Опасность осквернения гробницы была для фараонов истинным наваждением. Тот же Диодор описывает ритуал, совершающийся после смерти фараона и имеющий явную связь с теми процедурами, которым должно подвергнуться тело. После ряда подготовительных операций тело приносят ко входу в гробницу (очевидно, речь идет о гробницах, вырубленных в камне, в так называемой Долине царей), и там происходит «оценка» деятельности покойного. Любой желающий может свободно высказать свои претензии. Если хвалы, расточаемые жрецами, кажутся преувеличенными или лживыми, присутствующие криками выражают свое недовольство.
Случалось даже, — продолжает Диодор, — что многие правители, именно из-за отрицательного мнения, высказанного присутствующим на церемонии народом, лишались подобающего (ἐμφανοῦς) и законного погребения.
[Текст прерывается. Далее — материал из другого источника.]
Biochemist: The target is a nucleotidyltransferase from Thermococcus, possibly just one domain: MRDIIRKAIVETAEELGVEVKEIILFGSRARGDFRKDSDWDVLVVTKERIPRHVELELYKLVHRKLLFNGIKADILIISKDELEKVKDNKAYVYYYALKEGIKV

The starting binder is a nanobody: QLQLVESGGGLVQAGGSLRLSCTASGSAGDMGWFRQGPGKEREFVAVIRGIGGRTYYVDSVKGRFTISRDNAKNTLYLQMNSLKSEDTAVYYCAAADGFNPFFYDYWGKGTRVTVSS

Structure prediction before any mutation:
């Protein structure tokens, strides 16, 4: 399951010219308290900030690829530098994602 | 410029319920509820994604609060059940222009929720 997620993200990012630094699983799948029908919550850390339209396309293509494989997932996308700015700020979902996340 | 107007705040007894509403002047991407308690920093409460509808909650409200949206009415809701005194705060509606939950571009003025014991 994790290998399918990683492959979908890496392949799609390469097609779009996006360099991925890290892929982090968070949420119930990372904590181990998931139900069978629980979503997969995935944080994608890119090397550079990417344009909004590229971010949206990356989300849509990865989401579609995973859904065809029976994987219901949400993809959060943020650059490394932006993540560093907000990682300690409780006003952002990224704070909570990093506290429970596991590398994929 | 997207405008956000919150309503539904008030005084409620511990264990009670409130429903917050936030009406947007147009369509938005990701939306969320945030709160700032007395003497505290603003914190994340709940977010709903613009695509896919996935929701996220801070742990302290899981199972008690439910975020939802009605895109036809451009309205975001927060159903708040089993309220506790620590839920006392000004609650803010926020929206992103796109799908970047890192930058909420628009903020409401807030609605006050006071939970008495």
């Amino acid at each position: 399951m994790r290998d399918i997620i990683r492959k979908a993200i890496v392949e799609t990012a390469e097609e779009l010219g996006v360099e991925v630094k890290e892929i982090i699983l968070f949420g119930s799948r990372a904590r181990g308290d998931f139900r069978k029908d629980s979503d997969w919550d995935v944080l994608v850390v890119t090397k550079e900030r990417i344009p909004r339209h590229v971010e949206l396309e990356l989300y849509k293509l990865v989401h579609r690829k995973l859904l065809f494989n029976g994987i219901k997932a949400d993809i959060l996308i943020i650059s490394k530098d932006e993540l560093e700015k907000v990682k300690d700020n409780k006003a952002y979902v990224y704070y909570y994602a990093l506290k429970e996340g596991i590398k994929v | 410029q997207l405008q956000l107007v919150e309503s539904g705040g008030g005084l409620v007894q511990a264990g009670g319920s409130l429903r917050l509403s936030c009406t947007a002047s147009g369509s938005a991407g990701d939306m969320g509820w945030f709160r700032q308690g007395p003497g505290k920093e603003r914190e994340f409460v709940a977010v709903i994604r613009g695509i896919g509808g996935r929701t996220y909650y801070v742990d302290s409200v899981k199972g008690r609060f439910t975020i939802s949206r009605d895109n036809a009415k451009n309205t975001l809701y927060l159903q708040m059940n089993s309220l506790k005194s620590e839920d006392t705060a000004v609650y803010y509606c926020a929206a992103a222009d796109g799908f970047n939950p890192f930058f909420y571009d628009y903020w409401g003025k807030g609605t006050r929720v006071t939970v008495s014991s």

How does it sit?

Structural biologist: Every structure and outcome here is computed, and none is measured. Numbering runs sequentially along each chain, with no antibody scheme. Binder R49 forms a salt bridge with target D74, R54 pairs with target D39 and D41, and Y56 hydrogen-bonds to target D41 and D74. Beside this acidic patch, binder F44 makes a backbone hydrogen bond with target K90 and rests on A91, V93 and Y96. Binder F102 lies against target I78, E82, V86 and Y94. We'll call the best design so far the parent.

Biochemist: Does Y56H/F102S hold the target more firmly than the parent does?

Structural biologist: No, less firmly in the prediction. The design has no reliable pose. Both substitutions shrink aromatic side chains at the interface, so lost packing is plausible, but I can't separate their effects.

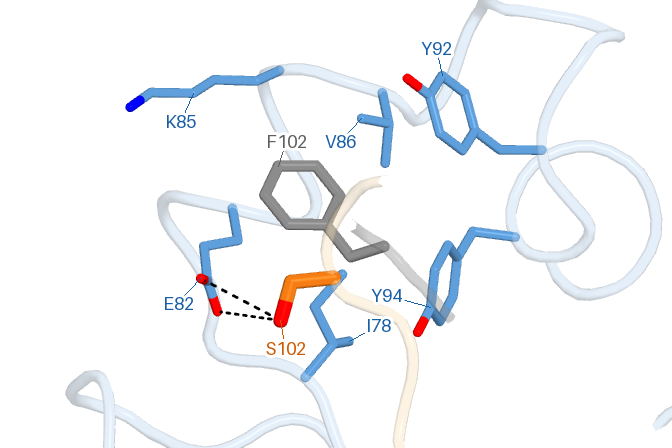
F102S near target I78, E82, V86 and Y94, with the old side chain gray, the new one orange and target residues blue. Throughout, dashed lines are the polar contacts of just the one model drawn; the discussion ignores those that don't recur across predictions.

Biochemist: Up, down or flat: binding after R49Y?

Потому многие правители предпочитали вести себя хорошо, в частности и из страха, что после смерти тело их будет осквернено, и обвинительный приговор заклеймит их навеки. (I, 72, 6)
Поэтому нет ничего удивительного в том, что относительно Рамзеса имеется единственная в своем роде возможность выбора: верить тому, что жрецы «открыли» Гекатею (и что он со всей осторожностью поведал: «похоже, что тело царя было погребено здесь», то есть в Рамессеуме, в зале триклиниев); или принять как данность существование, вполне вероятное, гробницы Рамзеса в Долине царей (гробница №7).
«Кажется, — так выражается Гекатей/Диодор, — что он был похоронен здесь» (ἐν ᾦ δοκεῖν καὶ τὸ σῶμα τοῦ βασιλέως ἐντετάφθαι). Выражение, которое он употребляет, не обязательно указывает на то, что в момент встречи Гекатея с жрецами тело фараона все еще находилось там. Сразу вслед за тем он говорит о «гробнице», но сама фраза, в которую включено это слово, порождает сомнения. «Через помещения /расположенные вокруг залы триклиниев/ можно было подняться к гробнице в целом (πρὸς ὅλον τὸν τάφον)». Последние слова, которые я пометил курсивом, не очень ясны. Еще менее понятны они в переводе Дершена (с. 167: «à tout le tombeau» — «ко всей гробнице») или в затейливом переложении Жоллуа и Девильера (с. 277: «le lieu qui est véritablement construit en tombeau» — «место, которое на самом деле было построено в качестве гробницы»), Ф. Гертлейн предложил для πρὸς ὅλον такой вариант перевода: «к вершине гробницы».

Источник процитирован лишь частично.